A series of plot point-like adventures are provided, which can escalate to an eventual End of the World scenario...and what the PCs do along the way can actually affect how the final battle goes. These adventures can also be discarded, if you so choose. A wide variety of enemies (Cryptids) are provided, with succubi, rage zombies, vampires, dopplegangers, shapeshifters and more, though many appear with names unique to the setting. Additionally, a list of Cryptid Assets are provided to allow you to tweak your own monsters.
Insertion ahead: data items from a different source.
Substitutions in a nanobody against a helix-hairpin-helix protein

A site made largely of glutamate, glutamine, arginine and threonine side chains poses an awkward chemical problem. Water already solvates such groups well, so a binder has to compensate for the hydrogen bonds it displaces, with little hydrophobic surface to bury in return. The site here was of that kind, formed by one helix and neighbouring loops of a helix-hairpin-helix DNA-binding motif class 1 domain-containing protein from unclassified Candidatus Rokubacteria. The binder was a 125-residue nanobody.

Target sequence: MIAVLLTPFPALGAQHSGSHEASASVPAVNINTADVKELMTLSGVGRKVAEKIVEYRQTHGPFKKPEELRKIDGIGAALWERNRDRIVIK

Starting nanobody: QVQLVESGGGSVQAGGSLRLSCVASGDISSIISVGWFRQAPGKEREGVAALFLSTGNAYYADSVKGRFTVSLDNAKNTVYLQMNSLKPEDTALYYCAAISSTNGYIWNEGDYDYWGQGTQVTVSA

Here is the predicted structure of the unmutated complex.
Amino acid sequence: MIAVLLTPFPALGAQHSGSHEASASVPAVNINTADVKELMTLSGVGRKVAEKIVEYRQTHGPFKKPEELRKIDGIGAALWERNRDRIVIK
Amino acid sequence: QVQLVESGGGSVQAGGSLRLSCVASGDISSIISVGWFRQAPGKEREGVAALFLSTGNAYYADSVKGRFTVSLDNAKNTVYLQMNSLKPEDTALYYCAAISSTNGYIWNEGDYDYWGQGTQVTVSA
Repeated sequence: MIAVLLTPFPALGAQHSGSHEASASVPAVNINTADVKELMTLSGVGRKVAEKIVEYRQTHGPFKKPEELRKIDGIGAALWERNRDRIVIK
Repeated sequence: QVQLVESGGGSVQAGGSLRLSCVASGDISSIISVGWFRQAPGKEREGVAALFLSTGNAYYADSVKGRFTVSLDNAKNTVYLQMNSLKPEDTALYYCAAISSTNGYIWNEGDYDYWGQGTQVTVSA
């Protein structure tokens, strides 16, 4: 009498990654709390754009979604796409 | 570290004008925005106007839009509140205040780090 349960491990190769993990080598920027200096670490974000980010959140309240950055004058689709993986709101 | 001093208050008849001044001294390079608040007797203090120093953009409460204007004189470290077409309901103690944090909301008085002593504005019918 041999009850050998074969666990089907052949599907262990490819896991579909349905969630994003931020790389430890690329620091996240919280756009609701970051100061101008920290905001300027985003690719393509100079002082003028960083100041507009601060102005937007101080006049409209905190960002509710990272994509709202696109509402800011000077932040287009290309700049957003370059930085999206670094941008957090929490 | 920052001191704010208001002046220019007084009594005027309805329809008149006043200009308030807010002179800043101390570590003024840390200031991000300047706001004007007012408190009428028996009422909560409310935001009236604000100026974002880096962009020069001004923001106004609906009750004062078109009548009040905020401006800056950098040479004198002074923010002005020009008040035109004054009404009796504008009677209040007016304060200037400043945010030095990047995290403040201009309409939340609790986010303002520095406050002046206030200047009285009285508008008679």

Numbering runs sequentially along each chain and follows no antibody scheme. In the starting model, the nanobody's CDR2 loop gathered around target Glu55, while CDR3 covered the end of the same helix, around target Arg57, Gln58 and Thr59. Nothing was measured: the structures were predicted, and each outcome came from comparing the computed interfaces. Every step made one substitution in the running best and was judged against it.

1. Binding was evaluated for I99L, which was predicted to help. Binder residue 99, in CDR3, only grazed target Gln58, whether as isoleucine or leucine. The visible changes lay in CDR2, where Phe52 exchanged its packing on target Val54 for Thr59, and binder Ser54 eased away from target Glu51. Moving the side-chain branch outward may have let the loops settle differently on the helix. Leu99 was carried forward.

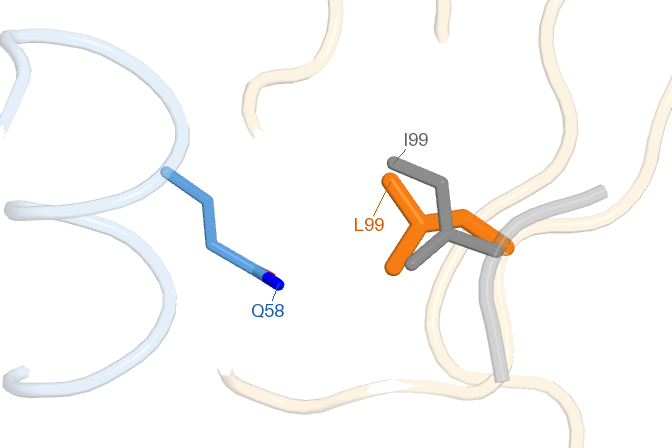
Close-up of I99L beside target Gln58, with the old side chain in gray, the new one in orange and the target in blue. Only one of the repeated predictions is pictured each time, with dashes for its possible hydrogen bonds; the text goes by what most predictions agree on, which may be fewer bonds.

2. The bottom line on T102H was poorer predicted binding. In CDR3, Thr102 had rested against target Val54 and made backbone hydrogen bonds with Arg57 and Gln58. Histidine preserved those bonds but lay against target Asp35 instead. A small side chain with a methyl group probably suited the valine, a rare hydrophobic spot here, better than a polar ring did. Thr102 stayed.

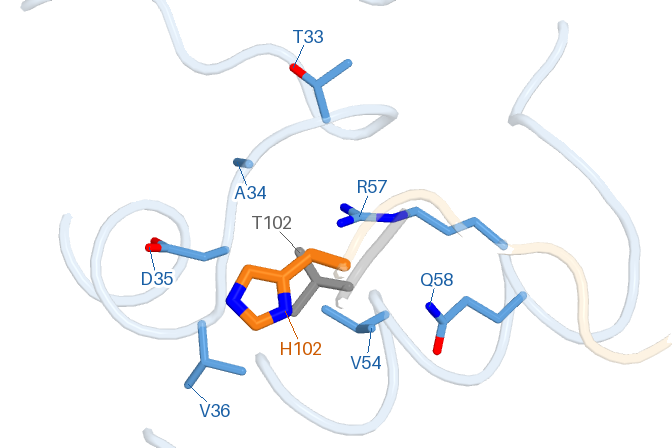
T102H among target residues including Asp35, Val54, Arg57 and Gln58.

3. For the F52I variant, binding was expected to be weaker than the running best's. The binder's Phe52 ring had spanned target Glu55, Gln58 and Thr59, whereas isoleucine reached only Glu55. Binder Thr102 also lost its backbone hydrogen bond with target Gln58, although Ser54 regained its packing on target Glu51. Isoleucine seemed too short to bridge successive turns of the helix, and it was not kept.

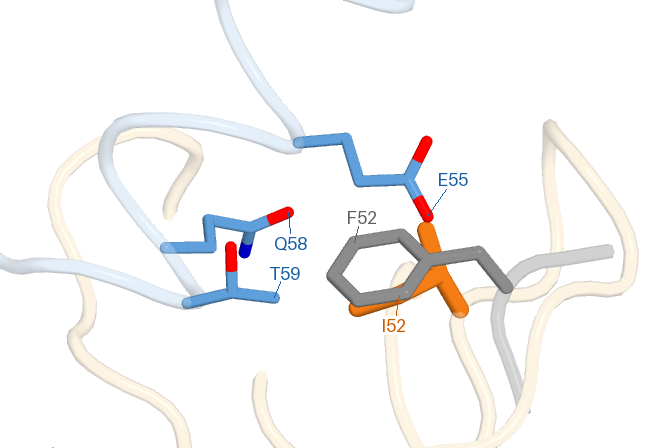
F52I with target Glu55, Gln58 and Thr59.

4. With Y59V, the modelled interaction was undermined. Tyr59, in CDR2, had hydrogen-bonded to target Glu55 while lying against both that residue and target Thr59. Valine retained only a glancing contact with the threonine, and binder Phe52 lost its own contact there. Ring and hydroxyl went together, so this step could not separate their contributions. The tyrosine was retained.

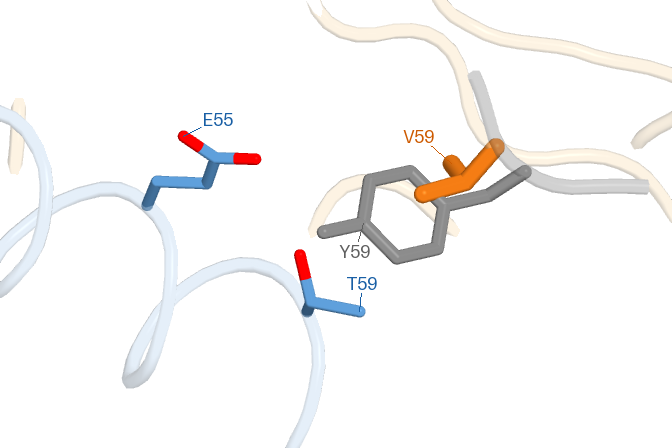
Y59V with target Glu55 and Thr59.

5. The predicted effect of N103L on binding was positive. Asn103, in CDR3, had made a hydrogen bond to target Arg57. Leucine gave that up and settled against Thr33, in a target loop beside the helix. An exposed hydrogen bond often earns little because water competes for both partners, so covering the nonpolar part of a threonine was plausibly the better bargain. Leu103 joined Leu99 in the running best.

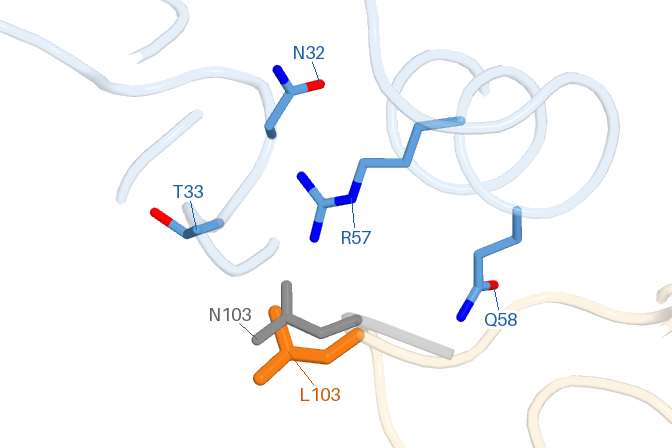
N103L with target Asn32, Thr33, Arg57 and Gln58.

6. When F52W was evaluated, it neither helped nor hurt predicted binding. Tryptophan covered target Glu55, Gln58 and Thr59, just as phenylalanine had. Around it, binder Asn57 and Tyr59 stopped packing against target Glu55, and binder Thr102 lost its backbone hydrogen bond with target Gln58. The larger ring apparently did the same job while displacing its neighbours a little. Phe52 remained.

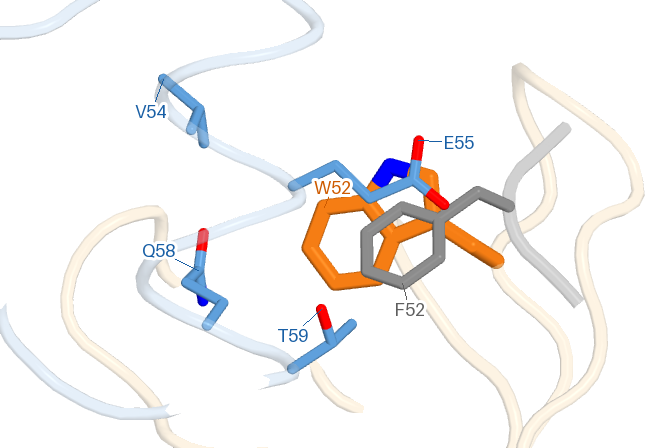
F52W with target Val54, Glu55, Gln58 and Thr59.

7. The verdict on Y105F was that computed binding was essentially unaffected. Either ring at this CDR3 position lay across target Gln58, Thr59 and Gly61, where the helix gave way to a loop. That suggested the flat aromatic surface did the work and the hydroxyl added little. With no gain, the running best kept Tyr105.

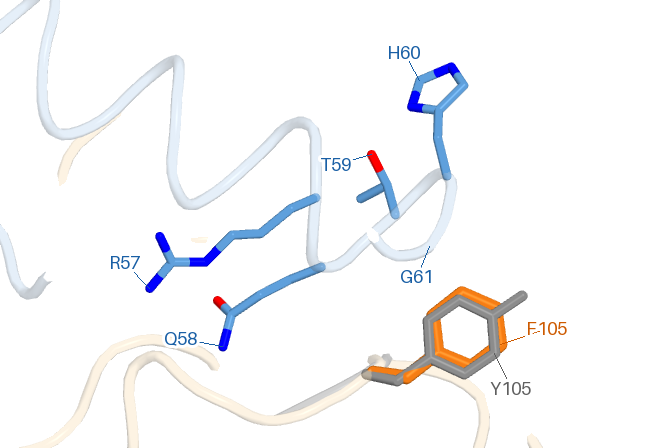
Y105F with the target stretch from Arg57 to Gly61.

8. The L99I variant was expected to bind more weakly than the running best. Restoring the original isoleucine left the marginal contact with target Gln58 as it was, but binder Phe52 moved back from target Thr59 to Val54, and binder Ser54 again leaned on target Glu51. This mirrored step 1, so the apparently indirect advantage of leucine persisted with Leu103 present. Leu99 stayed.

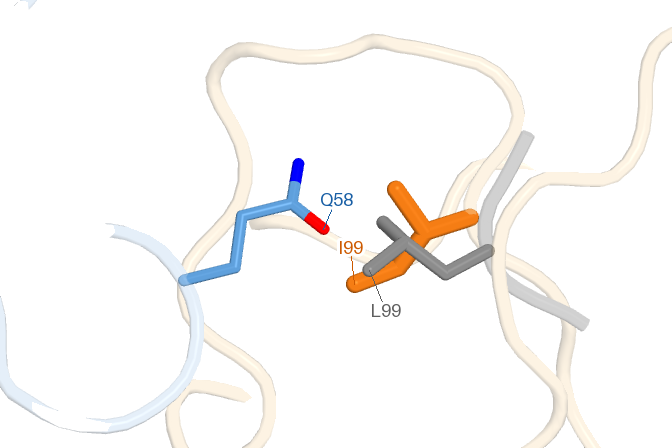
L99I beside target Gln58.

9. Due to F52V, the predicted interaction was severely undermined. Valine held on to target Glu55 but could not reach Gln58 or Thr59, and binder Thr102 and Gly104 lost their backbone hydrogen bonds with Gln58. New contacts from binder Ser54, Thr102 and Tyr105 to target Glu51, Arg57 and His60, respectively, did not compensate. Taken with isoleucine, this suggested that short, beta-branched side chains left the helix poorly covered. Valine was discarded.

Most every major Arthurian relic is provided as well, in case you want to allow one of the PCs to take up Excalibur, find the Holy Grail or sit on the Siege Perilous.

SIX POINT SUMMARY

- The book and PDF are meant to be incredibly user friendly, with all the links and such, the form fillable character sheet and even a character creation summary after the full index.

- The Knightwatch is guide by the AI known as M.E.R.L.I.N. That's not just a cute nod at the legend, it is outright mentioned that if the legend of Merlin living backwards through time is true, that this may be his birth.

- The book uses little art, instead opting to use photographs (often with a lot of make-up and/or photoshop), which is very jarring for an RPG, and took some getting used to. Ultimately, it's not bad, and gives the book an incredibly distinct appearance, especially combined with the "corporate handbook" feel.

- The Bibliography is terribly important here, I think. This isn't King Arthur in the Future. The recommended reading and viewing includes Dracula, Cthulhu, Demolition Man, Buffy the Vampire Slayer, Robocop, The X-Files, Deadlands, Office Space and MUCH more. Interesting set of recommendations.

- Several in-universe magazines and pamphlets are provided through the book, providing valuable information as well as a look at the world.

- Random charts for populating the city, as well as creating corporate encounters on the fly. They felt oddly incomplete, though, but that may just be my love for random tables talking.

Corporia stands out on its own, as I'm not sure there are many corporate supernatural Arthurian cyberpunk games out there, especially with all that photo art. The corporate angle is particularly unique, and I like how everything largely works, though I'm not sold on the adventures...just feels like they could have been built up as something a bit more epic than they are (though I approve of Mass Combat rules...pretty much always, as long as they are narrative).

Corporate monsters hunters are not new, but Corporia puts just enough twists on the genre that it stands out from the pack as something worth investigating.